Positive psychotic symptoms, such as
Delusions;
Hallucinations;
Disorganized speech;
Grossly disorganized behavior or catatonia; or
Negative symptoms. These reflect the absence of behaviors that are present in healthy individuals and include
Poverty of speech;
Limited thought content;
Apathy;
Failure to make choices (avolition);
Reduced or absent facial expressions (flat affect); or
Poor attention to activities of daily living such as personal hygiene.

In addition, the diagnostic process must confirm social and occupational dysfunction and it must exclude mood disorders, substance abuse, and general medical conditions. If a primary diagnosis of autism spectrum disorder exists, the diagnosis of schizophrenia must include clear hallucinations or delusions.
Symptoms must persist for 6 months in DSM-IV criteria or 1 month in International Statistical Classification of Diseases and Related Health Problems -- Tenth Edition (ICD-10) criteria.
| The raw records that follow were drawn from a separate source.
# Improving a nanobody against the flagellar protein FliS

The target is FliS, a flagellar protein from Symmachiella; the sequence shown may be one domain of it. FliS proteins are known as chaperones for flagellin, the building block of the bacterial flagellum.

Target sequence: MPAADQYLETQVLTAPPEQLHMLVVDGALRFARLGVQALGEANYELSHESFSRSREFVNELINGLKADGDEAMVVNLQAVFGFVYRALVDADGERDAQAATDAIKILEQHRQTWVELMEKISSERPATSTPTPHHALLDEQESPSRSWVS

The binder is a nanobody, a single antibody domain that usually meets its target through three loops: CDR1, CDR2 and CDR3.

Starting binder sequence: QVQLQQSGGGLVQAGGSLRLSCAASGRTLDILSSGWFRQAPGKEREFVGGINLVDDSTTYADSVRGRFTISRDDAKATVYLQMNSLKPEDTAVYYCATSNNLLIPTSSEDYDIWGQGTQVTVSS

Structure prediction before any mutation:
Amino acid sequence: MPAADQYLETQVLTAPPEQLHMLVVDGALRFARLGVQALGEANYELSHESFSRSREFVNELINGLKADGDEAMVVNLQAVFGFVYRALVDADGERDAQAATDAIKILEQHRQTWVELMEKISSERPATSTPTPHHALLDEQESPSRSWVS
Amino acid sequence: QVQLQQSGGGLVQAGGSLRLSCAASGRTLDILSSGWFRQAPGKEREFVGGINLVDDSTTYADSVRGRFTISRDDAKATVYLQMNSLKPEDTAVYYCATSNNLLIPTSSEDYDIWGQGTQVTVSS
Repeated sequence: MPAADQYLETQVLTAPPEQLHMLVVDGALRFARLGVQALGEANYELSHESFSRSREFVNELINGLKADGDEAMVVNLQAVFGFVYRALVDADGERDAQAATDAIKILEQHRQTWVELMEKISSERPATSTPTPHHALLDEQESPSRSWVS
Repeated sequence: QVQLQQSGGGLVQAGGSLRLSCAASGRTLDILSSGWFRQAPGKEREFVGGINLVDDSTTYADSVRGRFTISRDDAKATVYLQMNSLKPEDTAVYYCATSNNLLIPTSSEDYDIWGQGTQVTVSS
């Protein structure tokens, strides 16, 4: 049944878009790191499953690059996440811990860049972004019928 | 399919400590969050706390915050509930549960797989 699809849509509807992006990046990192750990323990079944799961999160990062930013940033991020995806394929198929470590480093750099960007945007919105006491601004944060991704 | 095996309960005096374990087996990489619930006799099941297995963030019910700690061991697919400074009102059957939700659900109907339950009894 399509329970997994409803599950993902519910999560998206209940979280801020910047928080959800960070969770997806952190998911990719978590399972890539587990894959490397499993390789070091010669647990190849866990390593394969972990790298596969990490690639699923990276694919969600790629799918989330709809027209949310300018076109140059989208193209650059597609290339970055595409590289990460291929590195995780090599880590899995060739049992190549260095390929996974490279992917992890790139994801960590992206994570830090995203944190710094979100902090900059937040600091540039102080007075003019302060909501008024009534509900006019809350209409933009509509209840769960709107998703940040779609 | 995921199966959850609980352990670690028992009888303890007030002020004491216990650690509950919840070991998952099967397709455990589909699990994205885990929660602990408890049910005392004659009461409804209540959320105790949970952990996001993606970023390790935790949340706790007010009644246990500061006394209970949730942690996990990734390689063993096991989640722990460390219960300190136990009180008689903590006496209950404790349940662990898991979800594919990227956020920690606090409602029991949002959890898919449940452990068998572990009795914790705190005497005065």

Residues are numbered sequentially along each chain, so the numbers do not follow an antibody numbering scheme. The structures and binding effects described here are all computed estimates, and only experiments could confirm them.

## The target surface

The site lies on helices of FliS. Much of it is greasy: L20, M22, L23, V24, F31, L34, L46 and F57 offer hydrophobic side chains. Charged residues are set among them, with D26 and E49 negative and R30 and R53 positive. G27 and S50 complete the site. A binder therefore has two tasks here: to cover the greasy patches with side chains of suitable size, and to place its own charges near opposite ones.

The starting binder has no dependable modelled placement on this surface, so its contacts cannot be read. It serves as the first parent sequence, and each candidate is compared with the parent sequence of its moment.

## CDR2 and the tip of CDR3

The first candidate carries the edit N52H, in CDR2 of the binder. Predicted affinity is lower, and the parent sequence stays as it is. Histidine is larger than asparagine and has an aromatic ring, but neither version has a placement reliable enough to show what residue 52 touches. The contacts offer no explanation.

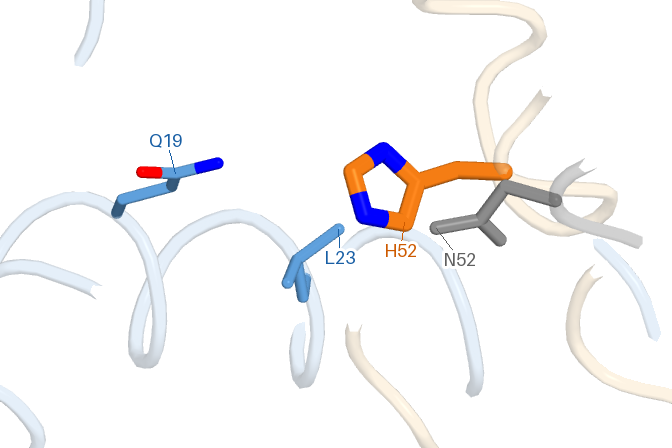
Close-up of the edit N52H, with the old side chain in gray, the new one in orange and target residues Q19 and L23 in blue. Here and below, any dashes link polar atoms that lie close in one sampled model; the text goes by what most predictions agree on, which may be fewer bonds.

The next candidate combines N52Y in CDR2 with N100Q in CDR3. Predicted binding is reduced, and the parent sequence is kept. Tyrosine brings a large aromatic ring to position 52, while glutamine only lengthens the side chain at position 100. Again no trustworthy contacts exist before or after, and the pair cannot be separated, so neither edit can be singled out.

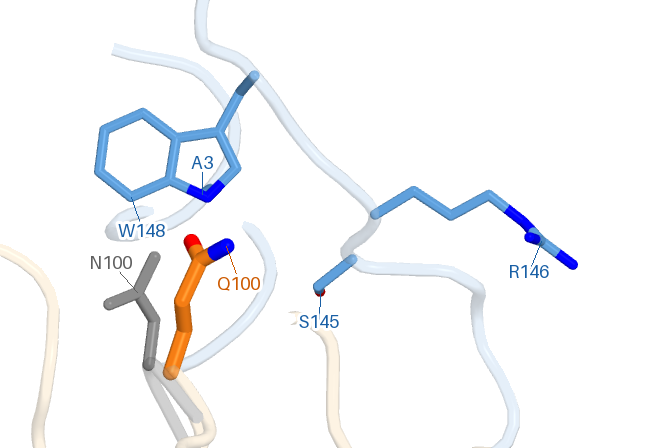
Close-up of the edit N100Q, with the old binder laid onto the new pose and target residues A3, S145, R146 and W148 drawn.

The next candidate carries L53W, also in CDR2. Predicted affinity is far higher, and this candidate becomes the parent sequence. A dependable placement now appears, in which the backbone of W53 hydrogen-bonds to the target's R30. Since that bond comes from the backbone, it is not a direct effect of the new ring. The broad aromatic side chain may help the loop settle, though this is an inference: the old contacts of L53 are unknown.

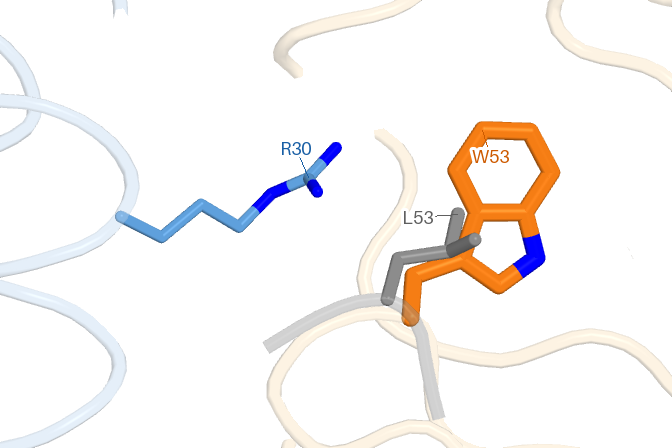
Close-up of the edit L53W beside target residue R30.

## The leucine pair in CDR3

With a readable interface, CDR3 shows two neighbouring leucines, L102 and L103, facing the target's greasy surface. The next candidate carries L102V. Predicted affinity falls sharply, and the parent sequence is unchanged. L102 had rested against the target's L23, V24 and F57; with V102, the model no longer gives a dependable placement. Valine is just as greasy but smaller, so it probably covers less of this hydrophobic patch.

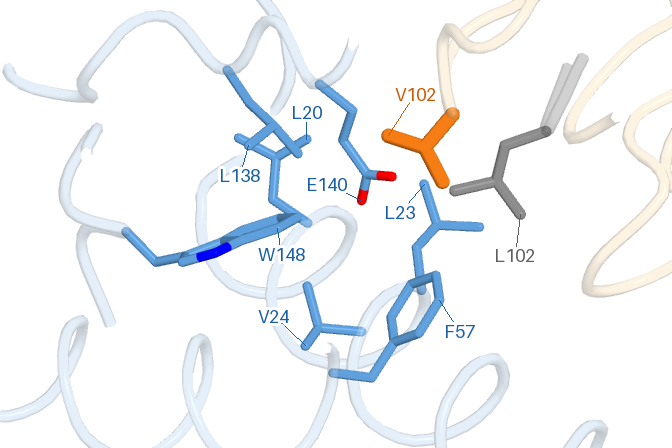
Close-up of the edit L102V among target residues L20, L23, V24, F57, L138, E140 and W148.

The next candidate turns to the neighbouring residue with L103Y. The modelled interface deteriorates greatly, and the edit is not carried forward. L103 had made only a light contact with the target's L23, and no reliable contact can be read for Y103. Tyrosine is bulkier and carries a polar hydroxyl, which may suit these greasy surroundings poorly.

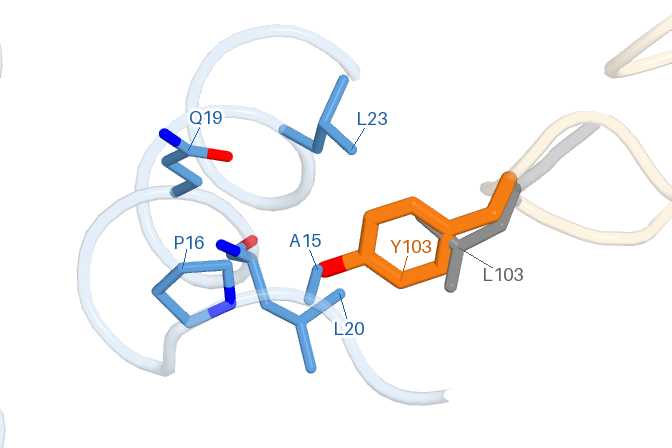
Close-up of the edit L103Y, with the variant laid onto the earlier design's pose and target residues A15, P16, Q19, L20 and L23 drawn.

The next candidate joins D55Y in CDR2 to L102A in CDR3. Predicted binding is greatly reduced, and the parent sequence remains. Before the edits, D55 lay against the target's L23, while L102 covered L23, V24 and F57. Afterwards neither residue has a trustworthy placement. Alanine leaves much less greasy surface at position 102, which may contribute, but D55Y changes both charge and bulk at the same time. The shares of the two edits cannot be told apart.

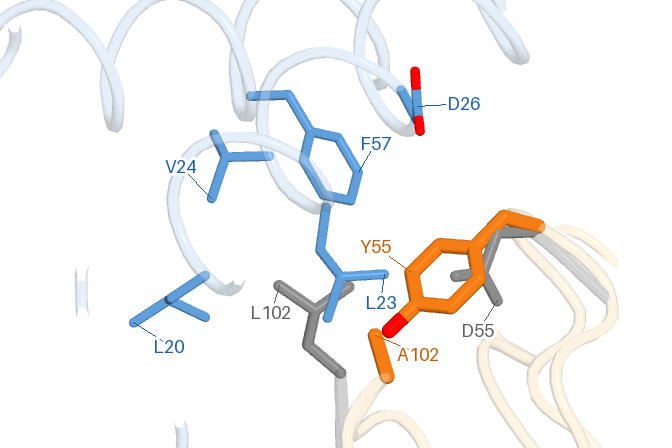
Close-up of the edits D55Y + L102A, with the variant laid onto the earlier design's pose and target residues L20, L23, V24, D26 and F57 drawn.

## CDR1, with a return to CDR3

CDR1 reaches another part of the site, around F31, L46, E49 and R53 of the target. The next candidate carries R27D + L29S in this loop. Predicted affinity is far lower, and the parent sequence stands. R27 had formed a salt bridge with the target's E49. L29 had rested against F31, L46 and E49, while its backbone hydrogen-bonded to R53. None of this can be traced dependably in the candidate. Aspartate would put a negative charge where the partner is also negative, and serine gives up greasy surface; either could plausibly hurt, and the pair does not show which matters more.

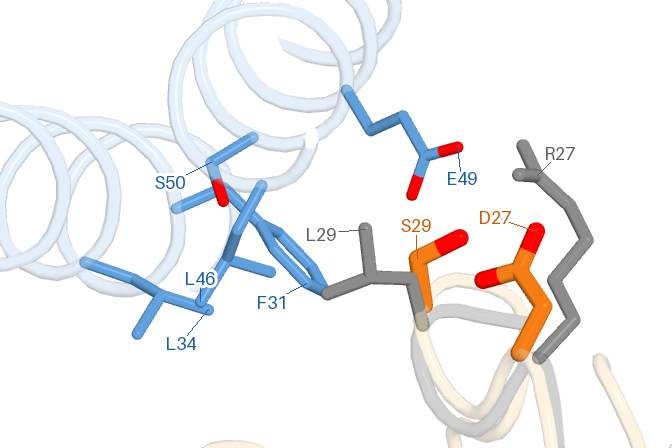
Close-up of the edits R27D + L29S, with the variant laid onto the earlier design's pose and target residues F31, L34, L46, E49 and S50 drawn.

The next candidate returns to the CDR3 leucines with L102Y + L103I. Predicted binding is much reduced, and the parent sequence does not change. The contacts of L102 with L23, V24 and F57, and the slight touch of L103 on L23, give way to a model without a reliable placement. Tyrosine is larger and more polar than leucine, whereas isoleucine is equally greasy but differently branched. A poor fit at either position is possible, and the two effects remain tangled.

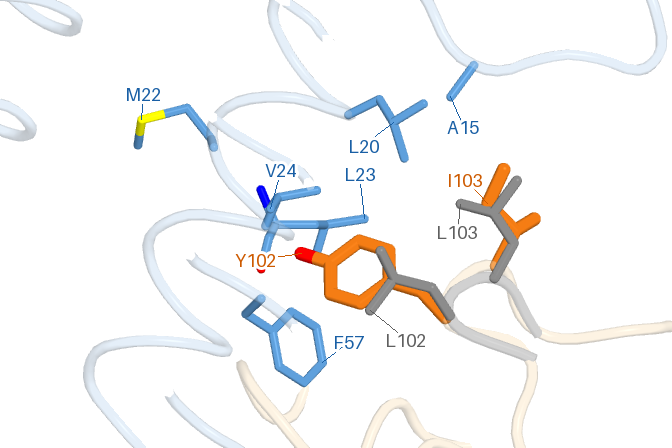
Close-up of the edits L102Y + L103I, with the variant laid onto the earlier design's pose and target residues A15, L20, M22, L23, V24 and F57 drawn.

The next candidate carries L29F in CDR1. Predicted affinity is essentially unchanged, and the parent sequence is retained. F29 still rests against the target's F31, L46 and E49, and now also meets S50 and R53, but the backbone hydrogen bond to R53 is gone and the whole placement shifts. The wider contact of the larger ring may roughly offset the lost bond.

However, both classification systems allow nonspecific prodromal and residual symptoms to be included in the duration of symptoms.
Schizophrenia also includes persistent neurocognitive impairments in executive function (particularly working memory, cognitive flexibility, and problem-solving), memory, and general cognition that are likely to be given greater prominence in DSM-V.[8-10]

Schizoaffective disorder is distinguished from schizophrenia by the presence of significant affective symptoms for a significant proportion of the time.
Many clinicians only include symptoms of mania, although depression is highly prevalent in schizophrenia.
The diagnostic criteria for depression and bipolar disorder are also consistent between pediatric and adult populations.
The criteria for obsessive-compulsive disorder (OCD) are largely the same in adults and children, although the obsessions and compulsions are not required to be egodystonic in youth, which may increase confusion with schizophrenia spectrum disorders.

In addition to these well-established diagnostic criteria, there is increasing awareness that some children suffer from severe psychiatric disturbances that often involve odd language and social behavior, distortions of reality in response to specific environmental events and unpredictable behaviors, but do not clearly meet criteria for diagnosis of schizophrenia.

Such children have been proposed to have a unique disorder that has been termed "Multidimensionally Impaired Disorder"or "Multiple Complex Developmental Disorder."
Both overlap with severe mood dysregulation, except that severe mood dysregulation specifically excludes any psychotic symptoms.
There have been limited follow-up studies of such children and these have yielded somewhat discrepant results. A National Institutes of Mental Health group led by Judith Rapoport evaluated 26 pediatric patients (mean age,11.6 ± 2.7 years) and found that half of subjects followed up at 2-8 years were diagnosed with psychosis NOS, 3%-12% had schizoaffective disorder, 38% had bipolar disorder, 12% had major depression, and 15% were symptom-free.[15] A European group found that 78% of children with multiple complex developmental disorder examined as adolescents had symptoms that appeared prodromal for schizophrenia although none had yet been diagnosed with a schizophrenia spectrum disorder.